What is preferential host switching and why is it important for understanding virus virulence and emergence?

Viruses are more easily transmitted between closely related hosts. If exhibited in real-world conditions, preferential host switching would mean that host taxonomy plays a key role in shaping virome composition.

What is the most studied factor studied for microbial diversity in humans?

Host age is arguably the most studied demographic factor that influences virome composition.This has been tested across a wide range of host species e.g. humans: Gut viral diversity is age-dependent

What are the 2 main abiotic factor that may shape microbial community diversity?

Ocean warming impacts on marine species distributions. As species ranges shift poleward in response to changing climates, individuals will be exposed to new microbes that differ in composition compared to those in their historical range

Host Biodiversity. Biodiversity increases closer to the equator. The dilution effect hypothesis posits a negative relationship between disease risk and host diversity. That is, high host diversity “dilutes” disease risk.

How might you go about testing whether these factors drive microbial composition in a range of host species?

An ecosystems approach to studying disease emergence. An ecosystem focus not only encompasses emerging and pathogenic viruses, but the entire virome in healthy and unhealthy hosts, as well as the complex interactions between viruses, hosts, and environments.

When sampling for a population or ecosystem:

Controls can be difficult to incorporate - Collect as much meta data as possible (sex, age, location, host, pH, temperature, etc.). Collect longitudinal (over time) data when possible

What is the use-case for genomics/transcriptomics rather than metagenomics for understanding viruses?

By individually sequencing genomes or transcriptomes in a population and comparing them, we can better understand:

• Emergence events (time, source, geography)

• Transmission chains

• Evolution of variants

• Spread through time and space

• Outbreak’s trajectory

• Changes in disease severity (virulence)

What data analysis techniques can we use to help find outbreak trajectory and evolution?

Establishing a phylogenetic tree of the virus which accounts for area of the world the virus is found and the time that it infects something, we can start to build a timeline and disease transmission chain and understand patterns of how a virus may spread and evolve with time and new enivronments.

Do pathogens become more or less virulent (severe) over time?

While classical theory states that pathogens/viruses would evolve to become less virulent, as viruses that were virulent enough to kill a large portion of their hosts would have worse transmission. This, coupled with hosts becoming more resistant to the virus, is a strong case for virus virulence decreasing over time. Unfortunately this is not often observed in nature, as ancient viruses still infect people today and many viruses continually split into more and more varied strains to fit any ecological niche.

What is the minimal genome concept?

A genome that contains only the genes required to sustain freeliving self-replication

How do many viruses optimize for the amount of information they carry in a small genome?

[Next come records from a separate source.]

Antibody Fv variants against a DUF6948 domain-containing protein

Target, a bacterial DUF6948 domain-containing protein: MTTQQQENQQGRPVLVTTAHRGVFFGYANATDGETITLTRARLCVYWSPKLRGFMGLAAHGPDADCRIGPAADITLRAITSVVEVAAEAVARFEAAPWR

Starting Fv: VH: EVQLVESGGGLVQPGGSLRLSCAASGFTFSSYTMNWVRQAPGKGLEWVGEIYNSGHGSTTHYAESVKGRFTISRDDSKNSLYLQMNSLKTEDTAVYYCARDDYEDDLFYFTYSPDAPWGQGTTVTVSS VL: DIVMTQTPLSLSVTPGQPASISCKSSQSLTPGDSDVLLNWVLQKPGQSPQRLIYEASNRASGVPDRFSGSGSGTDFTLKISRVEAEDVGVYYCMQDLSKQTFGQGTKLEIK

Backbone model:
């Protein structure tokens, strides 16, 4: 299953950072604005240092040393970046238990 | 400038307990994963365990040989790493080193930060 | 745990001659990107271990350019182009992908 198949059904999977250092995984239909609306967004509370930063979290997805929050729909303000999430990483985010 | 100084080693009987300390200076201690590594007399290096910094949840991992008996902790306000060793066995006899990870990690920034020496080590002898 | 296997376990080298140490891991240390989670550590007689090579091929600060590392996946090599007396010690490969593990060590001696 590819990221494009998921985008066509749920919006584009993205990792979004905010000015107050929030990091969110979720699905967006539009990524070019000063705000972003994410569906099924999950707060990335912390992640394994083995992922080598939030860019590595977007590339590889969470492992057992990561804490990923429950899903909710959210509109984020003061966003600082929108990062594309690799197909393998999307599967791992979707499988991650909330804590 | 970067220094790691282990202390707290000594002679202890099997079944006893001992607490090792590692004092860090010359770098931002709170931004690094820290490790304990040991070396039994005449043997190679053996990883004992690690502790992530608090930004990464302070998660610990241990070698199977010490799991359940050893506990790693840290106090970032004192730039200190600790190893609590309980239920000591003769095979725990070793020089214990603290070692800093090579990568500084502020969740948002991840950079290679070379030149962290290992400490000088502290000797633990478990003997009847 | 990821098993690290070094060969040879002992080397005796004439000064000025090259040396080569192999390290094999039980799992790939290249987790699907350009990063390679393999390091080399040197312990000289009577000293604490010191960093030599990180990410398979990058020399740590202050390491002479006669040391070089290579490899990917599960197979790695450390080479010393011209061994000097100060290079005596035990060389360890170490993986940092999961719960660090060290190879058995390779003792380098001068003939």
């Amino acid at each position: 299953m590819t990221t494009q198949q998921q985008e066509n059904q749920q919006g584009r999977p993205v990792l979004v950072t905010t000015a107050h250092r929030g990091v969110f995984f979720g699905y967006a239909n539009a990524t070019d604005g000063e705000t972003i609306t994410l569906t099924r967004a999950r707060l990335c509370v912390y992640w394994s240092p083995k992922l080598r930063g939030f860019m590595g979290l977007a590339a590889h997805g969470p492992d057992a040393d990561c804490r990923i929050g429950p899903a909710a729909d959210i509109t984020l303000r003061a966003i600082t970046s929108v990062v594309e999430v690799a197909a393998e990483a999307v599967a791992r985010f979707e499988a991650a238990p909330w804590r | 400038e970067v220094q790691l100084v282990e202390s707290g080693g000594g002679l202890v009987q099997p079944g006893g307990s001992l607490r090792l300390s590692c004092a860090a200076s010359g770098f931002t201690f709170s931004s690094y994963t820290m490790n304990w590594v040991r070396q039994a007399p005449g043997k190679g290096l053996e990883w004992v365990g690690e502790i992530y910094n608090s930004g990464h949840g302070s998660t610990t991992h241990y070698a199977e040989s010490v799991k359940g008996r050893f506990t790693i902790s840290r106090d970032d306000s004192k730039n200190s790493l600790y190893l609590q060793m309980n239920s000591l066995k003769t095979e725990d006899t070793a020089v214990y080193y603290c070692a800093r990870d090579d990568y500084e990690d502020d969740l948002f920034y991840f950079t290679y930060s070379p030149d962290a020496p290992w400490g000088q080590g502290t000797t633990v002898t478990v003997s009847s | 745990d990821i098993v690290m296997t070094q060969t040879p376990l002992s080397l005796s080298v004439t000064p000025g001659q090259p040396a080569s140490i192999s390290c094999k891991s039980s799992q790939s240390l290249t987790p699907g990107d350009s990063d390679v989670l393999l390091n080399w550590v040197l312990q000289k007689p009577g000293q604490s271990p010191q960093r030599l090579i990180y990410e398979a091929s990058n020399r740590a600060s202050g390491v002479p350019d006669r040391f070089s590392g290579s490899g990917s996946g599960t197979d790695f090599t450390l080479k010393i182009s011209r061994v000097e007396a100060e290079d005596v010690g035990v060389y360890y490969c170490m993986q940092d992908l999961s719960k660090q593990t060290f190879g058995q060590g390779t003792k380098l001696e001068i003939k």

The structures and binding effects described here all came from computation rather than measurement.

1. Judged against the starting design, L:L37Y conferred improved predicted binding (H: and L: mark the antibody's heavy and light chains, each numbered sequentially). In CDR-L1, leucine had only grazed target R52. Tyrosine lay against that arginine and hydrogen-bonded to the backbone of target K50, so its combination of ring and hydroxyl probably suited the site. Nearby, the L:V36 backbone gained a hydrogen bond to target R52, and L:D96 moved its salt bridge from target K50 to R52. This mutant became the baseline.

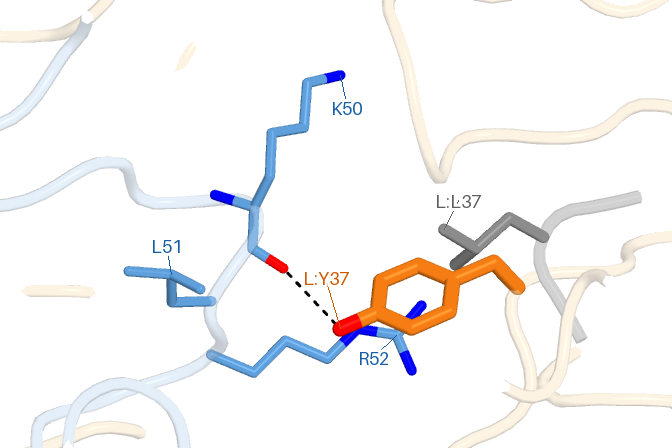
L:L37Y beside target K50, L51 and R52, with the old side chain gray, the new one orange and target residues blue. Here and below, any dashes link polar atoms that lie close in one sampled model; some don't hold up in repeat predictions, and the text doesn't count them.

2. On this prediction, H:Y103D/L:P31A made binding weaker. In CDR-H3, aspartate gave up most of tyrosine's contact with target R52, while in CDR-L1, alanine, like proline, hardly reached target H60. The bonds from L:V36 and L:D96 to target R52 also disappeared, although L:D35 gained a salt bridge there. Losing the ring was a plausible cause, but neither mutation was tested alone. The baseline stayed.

Many viruses will have overlapping reads or coding sequences. This is to maximise the amount of proteins they can synthesize with the same space in a genome. RNA viruses will contain very few non-coding RNA sequences. Even large DNA viruses will have most of the non-coding sequences important transcription signals like promoters, termination signals and functional RNA molecules.

What are essential genes?

Conditionally essential - Essential depending on what conditions are used for growth. Essential but redundant - Some genes can do the same essential function but deletion of either gene is tolerated

how do you test which genes are essential?

We will look at four approaches:

1. Look in nature for the smallest genomes

2. Compare distantly related genomes computationally to identity conserved (essential?) genes

3. Take a small natural genome and mutate genes to find out which ones are not essential 4. Creating a synthetic organism!